START DATASET EXCERPTS
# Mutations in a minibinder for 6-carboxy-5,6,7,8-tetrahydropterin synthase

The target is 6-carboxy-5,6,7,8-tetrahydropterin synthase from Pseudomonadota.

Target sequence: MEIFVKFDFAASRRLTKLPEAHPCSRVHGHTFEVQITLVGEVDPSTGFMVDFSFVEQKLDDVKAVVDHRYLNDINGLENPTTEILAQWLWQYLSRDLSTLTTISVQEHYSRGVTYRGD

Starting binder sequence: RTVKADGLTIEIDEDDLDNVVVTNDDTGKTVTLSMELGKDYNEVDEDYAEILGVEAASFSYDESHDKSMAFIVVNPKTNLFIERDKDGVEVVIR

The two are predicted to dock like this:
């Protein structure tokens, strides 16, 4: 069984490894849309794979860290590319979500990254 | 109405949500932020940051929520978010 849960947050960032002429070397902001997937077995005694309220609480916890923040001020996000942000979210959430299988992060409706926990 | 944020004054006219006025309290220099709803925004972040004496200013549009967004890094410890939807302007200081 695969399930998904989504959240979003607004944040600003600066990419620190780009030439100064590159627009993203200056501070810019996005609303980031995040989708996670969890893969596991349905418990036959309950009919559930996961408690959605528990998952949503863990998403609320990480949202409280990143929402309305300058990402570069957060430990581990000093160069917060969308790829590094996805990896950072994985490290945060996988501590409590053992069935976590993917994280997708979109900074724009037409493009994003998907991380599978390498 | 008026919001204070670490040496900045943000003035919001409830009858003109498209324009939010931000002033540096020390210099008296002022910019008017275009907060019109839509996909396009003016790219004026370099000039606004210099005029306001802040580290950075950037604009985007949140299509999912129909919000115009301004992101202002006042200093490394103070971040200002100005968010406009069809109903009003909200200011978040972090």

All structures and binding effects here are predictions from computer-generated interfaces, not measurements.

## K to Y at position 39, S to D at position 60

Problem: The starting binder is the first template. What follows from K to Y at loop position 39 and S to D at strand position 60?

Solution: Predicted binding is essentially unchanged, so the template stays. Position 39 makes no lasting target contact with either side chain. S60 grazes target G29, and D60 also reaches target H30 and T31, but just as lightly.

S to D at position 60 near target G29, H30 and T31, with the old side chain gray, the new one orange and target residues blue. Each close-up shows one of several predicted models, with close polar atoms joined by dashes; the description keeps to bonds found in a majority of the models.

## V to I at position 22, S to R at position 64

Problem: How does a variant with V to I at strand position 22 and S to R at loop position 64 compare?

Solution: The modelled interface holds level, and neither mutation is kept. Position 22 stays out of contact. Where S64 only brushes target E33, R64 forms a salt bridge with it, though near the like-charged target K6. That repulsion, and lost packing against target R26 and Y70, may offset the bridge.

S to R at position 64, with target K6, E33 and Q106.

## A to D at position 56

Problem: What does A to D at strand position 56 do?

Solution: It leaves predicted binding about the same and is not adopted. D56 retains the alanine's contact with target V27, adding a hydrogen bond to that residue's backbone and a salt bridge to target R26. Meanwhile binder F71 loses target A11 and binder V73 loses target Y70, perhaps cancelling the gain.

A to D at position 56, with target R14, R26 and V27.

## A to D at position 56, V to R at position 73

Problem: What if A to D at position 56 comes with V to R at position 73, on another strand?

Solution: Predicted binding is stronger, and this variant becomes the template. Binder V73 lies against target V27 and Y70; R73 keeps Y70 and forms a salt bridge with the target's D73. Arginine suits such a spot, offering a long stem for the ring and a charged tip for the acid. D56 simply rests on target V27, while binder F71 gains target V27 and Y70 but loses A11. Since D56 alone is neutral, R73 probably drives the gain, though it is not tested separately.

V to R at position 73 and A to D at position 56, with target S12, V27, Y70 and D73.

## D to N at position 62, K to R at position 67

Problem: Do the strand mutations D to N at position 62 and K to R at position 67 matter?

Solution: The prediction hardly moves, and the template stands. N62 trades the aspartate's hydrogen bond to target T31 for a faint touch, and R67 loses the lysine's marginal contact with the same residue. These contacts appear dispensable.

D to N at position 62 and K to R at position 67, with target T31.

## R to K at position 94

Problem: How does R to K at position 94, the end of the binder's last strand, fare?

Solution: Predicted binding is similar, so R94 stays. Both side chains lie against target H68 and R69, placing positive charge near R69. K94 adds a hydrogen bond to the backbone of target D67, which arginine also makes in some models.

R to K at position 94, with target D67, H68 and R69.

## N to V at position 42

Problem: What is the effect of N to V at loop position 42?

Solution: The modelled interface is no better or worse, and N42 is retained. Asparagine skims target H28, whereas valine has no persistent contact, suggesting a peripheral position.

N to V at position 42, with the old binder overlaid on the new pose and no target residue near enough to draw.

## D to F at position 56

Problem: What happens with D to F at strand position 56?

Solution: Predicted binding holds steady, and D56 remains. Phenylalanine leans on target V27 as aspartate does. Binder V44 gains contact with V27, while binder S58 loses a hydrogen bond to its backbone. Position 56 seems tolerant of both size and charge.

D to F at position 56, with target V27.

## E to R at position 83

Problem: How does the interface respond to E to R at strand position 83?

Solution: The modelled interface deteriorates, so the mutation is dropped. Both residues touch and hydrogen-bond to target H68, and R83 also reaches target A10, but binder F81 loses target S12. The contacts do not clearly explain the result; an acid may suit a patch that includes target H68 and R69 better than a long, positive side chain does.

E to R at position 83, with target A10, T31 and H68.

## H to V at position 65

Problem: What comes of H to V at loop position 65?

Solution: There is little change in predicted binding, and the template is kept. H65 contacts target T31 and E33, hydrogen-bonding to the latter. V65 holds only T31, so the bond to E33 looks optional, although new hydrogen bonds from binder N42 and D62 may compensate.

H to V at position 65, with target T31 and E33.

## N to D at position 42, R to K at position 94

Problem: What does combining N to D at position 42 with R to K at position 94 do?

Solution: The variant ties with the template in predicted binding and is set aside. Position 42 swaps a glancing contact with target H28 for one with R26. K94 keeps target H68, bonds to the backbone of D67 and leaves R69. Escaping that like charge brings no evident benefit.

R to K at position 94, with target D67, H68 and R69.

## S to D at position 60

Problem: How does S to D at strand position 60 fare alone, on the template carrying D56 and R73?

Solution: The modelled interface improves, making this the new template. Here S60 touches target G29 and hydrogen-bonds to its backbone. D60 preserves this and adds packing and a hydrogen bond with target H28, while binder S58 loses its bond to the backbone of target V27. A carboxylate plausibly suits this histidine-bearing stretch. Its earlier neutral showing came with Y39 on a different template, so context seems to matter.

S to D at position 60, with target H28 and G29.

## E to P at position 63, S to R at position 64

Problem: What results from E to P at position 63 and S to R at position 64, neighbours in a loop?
END DATASET EXCERPTS
▶ **PROBLEM TO SOLVE**
All of the material is to be given again exactly.

▶ **EXERCISE ANSWER**
# Mutations in a minibinder for 6-carboxy-5,6,7,8-tetrahydropterin synthase

The target is 6-carboxy-5,6,7,8-tetrahydropterin synthase from Pseudomonadota.

Target sequence: MEIFVKFDFAASRRLTKLPEAHPCSRVHGHTFEVQITLVGEVDPSTGFMVDFSFVEQKLDDVKAVVDHRYLNDINGLENPTTEILAQWLWQYLSRDLSTLTTISVQEHYSRGVTYRGD

Starting binder sequence: RTVKADGLTIEIDEDDLDNVVVTNDDTGKTVTLSMELGKDYNEVDEDYAEILGVEAASFSYDESHDKSMAFIVVNPKTNLFIERDKDGVEVVIR

The two are predicted to dock like this:
């Protein structure tokens, strides 16, 4: 069984490894849309794979860290590319979500990254 | 109405949500932020940051929520978010 849960947050960032002429070397902001997937077995005694309220609480916890923040001020996000942000979210959430299988992060409706926990 | 944020004054006219006025309290220099709803925004972040004496200013549009967004890094410890939807302007200081 695969399930998904989504959240979003607004944040600003600066990419620190780009030439100064590159627009993203200056501070810019996005609303980031995040989708996670969890893969596991349905418990036959309950009919559930996961408690959605528990998952949503863990998403609320990480949202409280990143929402309305300058990402570069957060430990581990000093160069917060969308790829590094996805990896950072994985490290945060996988501590409590053992069935976590993917994280997708979109900074724009037409493009994003998907991380599978390498 | 008026919001204070670490040496900045943000003035919001409830009858003109498209324009939010931000002033540096020390210099008296002022910019008017275009907060019109839509996909396009003016790219004026370099000039606004210099005029306001802040580290950075950037604009985007949140299509999912129909919000115009301004992101202002006042200093490394103070971040200002100005968010406009069809109903009003909200200011978040972090």

All structures and binding effects here are predictions from computer-generated interfaces, not measurements.

## K to Y at position 39, S to D at position 60

Problem: The starting binder is the first template. What follows from K to Y at loop position 39 and S to D at strand position 60?

Solution: Predicted binding is essentially unchanged, so the template stays. Position 39 makes no lasting target contact with either side chain. S60 grazes target G29, and D60 also reaches target H30 and T31, but just as lightly.

S to D at position 60 near target G29, H30 and T31, with the old side chain gray, the new one orange and target residues blue. Each close-up shows one of several predicted models, with close polar atoms joined by dashes; the description keeps to bonds found in a majority of the models.

## V to I at position 22, S to R at position 64

Problem: How does a variant with V to I at strand position 22 and S to R at loop position 64 compare?

Solution: The modelled interface holds level, and neither mutation is kept. Position 22 stays out of contact. Where S64 only brushes target E33, R64 forms a salt bridge with it, though near the like-charged target K6. That repulsion, and lost packing against target R26 and Y70, may offset the bridge.

S to R at position 64, with target K6, E33 and Q106.

## A to D at position 56

Problem: What does A to D at strand position 56 do?

Solution: It leaves predicted binding about the same and is not adopted. D56 retains the alanine's contact with target V27, adding a hydrogen bond to that residue's backbone and a salt bridge to target R26. Meanwhile binder F71 loses target A11 and binder V73 loses target Y70, perhaps cancelling the gain.

A to D at position 56, with target R14, R26 and V27.

## A to D at position 56, V to R at position 73

Problem: What if A to D at position 56 comes with V to R at position 73, on another strand?

Solution: Predicted binding is stronger, and this variant becomes the template. Binder V73 lies against target V27 and Y70; R73 keeps Y70 and forms a salt bridge with the target's D73. Arginine suits such a spot, offering a long stem for the ring and a charged tip for the acid. D56 simply rests on target V27, while binder F71 gains target V27 and Y70 but loses A11. Since D56 alone is neutral, R73 probably drives the gain, though it is not tested separately.

V to R at position 73 and A to D at position 56, with target S12, V27, Y70 and D73.

## D to N at position 62, K to R at position 67

Problem: Do the strand mutations D to N at position 62 and K to R at position 67 matter?

Solution: The prediction hardly moves, and the template stands. N62 trades the aspartate's hydrogen bond to target T31 for a faint touch, and R67 loses the lysine's marginal contact with the same residue. These contacts appear dispensable.

D to N at position 62 and K to R at position 67, with target T31.

## R to K at position 94

Problem: How does R to K at position 94, the end of the binder's last strand, fare?

Solution: Predicted binding is similar, so R94 stays. Both side chains lie against target H68 and R69, placing positive charge near R69. K94 adds a hydrogen bond to the backbone of target D67, which arginine also makes in some models.

R to K at position 94, with target D67, H68 and R69.

## N to V at position 42

Problem: What is the effect of N to V at loop position 42?

Solution: The modelled interface is no better or worse, and N42 is retained. Asparagine skims target H28, whereas valine has no persistent contact, suggesting a peripheral position.

N to V at position 42, with the old binder overlaid on the new pose and no target residue near enough to draw.

## D to F at position 56

Problem: What happens with D to F at strand position 56?

Solution: Predicted binding holds steady, and D56 remains. Phenylalanine leans on target V27 as aspartate does. Binder V44 gains contact with V27, while binder S58 loses a hydrogen bond to its backbone. Position 56 seems tolerant of both size and charge.

D to F at position 56, with target V27.

## E to R at position 83

Problem: How does the interface respond to E to R at strand position 83?

Solution: The modelled interface deteriorates, so the mutation is dropped. Both residues touch and hydrogen-bond to target H68, and R83 also reaches target A10, but binder F81 loses target S12. The contacts do not clearly explain the result; an acid may suit a patch that includes target H68 and R69 better than a long, positive side chain does.

E to R at position 83, with target A10, T31 and H68.

## H to V at position 65

Problem: What comes of H to V at loop position 65?

Solution: There is little change in predicted binding, and the template is kept. H65 contacts target T31 and E33, hydrogen-bonding to the latter. V65 holds only T31, so the bond to E33 looks optional, although new hydrogen bonds from binder N42 and D62 may compensate.

H to V at position 65, with target T31 and E33.

## N to D at position 42, R to K at position 94

Problem: What does combining N to D at position 42 with R to K at position 94 do?

Solution: The variant ties with the template in predicted binding and is set aside. Position 42 swaps a glancing contact with target H28 for one with R26. K94 keeps target H68, bonds to the backbone of D67 and leaves R69. Escaping that like charge brings no evident benefit.

R to K at position 94, with target D67, H68 and R69.

## S to D at position 60

Problem: How does S to D at strand position 60 fare alone, on the template carrying D56 and R73?

Solution: The modelled interface improves, making this the new template. Here S60 touches target G29 and hydrogen-bonds to its backbone. D60 preserves this and adds packing and a hydrogen bond with target H28, while binder S58 loses its bond to the backbone of target V27. A carboxylate plausibly suits this histidine-bearing stretch. Its earlier neutral showing came with Y39 on a different template, so context seems to matter.

S to D at position 60, with target H28 and G29.

## E to P at position 63, S to R at position 64

Problem: What results from E to P at position 63 and S to R at position 64, neighbours in a loop?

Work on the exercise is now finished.